Felicidad a la peruana
La primera es que debemos recordar que nosotros los peruanos no proclamamos nuestra felicidad tan fácilmente, pero sí nuestro orgullo, tal como lo reza el famoso vals del Chato Raygada, casi nuestro segundo himno nacional (tengo el orgullo de ser peruano y soy feliz); es decir, el orgullo antecede a nuestra felicidad, o en todo caso, la felicidad depende de nuestro orgullo que está basada en haber nacido en este lugar de ricas montañas, hermosas tierras, risueñas playas, etc.
Para nosotros, ser orgullosos no es sinónimo de soberbia y mucho menos un pecado cristiano con el que nos envanecemos rechazando a nuestros semejantes. Para los peruanos, sentirnos orgullosos de nacer y vivir aquí es una virtud, al extremo de creer que estamos rodeados de maravillas naturales e históricas que sólo pueden explicarse porque “Dios es peruano”. Es decir, un etnocentrismo extremo que explica nuestra huachafería, el mayor producto de exportación cultural hecho aquí.
Pero otra lectura de nuestra supuesta pobreza felicitaría, según Forbes, es saber cómo es que los americanos han valorado el concepto de ese estado de ánimo. Es decir, de qué felicidad estamos hablando, pues si se trata de la felicidad aristotélica, aquella que nos señala que el camino a la felicidad es la autorealización, el logro de todas las metas que cada uno de nosotros nos planteamos, como una ruta o programa de vida, entonces definitivamente saldremos con un saldo en contra y no solo hay que creerle a Forbes con su 25%, sino que esa cifra se incrementaría considerablemente.
Entre nosotros los peruanos el concepto de felicidad no es tan aristotélico; difícil en un país irregular, inseguro y anómico como el nuestro. Nuestro concepto de ver, buscar y vivir la felicidad es más estoico y epícureano; es decir, somos los reyes de la pichanga; de la creatividad informal, de las eternas fiestas nacionales para no laborar; sacavuelteros en todo, principalmente de las normas; es decir, la transgresión que viene desde arriba y se expande en toda la sociedad nacional es sinónimo de gozo.

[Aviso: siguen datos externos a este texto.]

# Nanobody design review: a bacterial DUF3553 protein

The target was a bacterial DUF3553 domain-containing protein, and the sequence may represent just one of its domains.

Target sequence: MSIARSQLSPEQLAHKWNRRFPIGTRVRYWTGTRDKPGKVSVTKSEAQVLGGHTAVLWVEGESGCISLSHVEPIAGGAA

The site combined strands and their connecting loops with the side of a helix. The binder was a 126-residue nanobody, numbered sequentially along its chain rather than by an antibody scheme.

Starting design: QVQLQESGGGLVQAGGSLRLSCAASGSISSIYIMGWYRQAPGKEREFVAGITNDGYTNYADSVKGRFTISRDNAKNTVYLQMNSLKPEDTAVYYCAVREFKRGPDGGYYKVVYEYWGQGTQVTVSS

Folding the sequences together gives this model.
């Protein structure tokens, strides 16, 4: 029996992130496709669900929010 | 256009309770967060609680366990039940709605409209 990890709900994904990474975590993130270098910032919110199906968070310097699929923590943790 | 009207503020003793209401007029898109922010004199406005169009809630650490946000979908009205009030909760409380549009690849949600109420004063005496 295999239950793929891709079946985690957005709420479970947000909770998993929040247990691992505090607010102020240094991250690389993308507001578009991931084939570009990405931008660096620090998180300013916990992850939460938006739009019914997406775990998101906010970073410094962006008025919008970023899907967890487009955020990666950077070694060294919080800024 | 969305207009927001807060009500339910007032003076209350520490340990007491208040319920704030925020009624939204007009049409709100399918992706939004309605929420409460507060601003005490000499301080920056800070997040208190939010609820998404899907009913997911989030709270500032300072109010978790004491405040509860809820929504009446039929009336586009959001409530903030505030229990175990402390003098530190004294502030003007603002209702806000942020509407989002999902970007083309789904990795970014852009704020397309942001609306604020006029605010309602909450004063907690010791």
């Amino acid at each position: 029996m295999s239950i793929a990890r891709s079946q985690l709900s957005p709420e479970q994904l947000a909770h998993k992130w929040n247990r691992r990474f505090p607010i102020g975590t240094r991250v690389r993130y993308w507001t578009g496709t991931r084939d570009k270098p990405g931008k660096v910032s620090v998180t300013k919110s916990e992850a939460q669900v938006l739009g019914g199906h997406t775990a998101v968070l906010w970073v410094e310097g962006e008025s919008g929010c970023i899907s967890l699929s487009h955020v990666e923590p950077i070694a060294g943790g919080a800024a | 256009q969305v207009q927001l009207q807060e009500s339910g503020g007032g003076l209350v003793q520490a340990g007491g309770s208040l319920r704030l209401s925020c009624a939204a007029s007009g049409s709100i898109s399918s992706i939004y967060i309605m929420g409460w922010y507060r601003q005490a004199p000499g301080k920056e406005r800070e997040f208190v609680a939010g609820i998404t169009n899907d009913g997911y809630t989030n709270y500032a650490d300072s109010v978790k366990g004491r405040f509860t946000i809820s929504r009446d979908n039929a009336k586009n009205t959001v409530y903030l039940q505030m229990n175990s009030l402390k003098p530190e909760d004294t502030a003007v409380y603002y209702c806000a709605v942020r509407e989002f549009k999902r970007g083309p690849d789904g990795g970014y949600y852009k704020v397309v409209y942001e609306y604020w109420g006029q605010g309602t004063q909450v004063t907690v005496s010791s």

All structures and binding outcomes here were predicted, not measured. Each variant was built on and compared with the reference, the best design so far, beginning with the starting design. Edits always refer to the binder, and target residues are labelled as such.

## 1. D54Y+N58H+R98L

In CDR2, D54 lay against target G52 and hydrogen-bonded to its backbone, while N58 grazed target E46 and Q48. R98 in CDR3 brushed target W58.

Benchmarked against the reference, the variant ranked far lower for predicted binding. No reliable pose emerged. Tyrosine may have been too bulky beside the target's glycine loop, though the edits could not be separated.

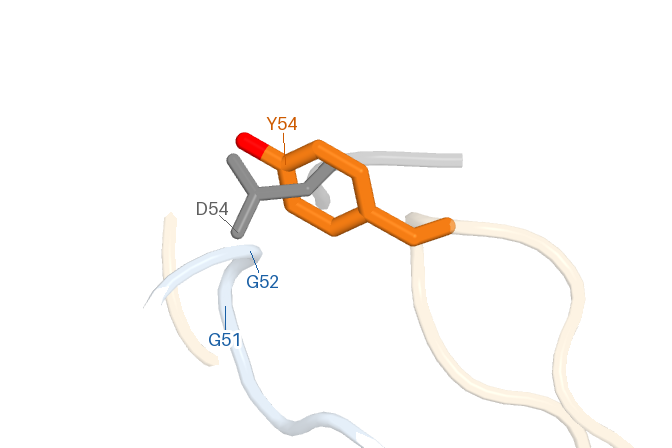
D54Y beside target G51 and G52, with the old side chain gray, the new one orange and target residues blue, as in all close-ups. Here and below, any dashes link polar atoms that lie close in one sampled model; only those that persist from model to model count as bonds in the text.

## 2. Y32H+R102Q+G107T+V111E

Pero entre nosotros la felicidad también tiene ese componente cínico producto de nuestra heredad colonial que se traduce en la cultura del palo encebado; es decir, sentir el placer de ver a otro, paisano, vecino o amigo derrumbarse, no ascender poniéndole el cabe para que se caiga; o del deporte favorito del peruano (y principalmente de nuestros políticos) que es echarle la culpa al otro, nunca nosotros mismos; o también la de jugar con fuego nuestro futuro apostando o confiando por aquel que sin descaro muestra su cinismo y pillería. Por eso es tan natural entre nosotros experimentar cada lustro esa sensación y gozo al vacío que nos amenaza cuando apostamos por el más trapacero, el más indigno. En resumen, aquí se sufre, pero se goza; o mejor; no importa si ganamos o perdemos, igual chupamos.
Curiosa forma pues de experimentar la felicidad que tenemos los peruanos. Es más este próximo veintiocho celebramos la fiesta nacional en un país que aún no encuentra su nacionalidad o en todo caso la niega al no querer reconocer su multidiversidad, su multinacionalidad. Es decir, este veintiocho es la fiesta de la nación criolla, de aquella que se fundó desconociendo las raíces andinas y amazónicas, las autenticas. Sólo desconocer eso, nos ha traído muchos problemas en nuestro proceso de construcción nacional y para muestra están los casi doscientos años de sacrificios, muertos y heridos inútiles por no reconocernos a todos como peruanos.
Pero valga esta ocasión de un nuevo aniversario patrio para recordar que detrás de la fiesta también están las obligaciones o tareas pendientes que ayuden a cambiar nuestros referentes simbólicos para sentirnos verdaderamente orgullosos y mucho más felices de ser peruanos por haber nacido en esta hermosa tierra del sol, pero una felicidad saludable que se exprese en una vida digna para todos.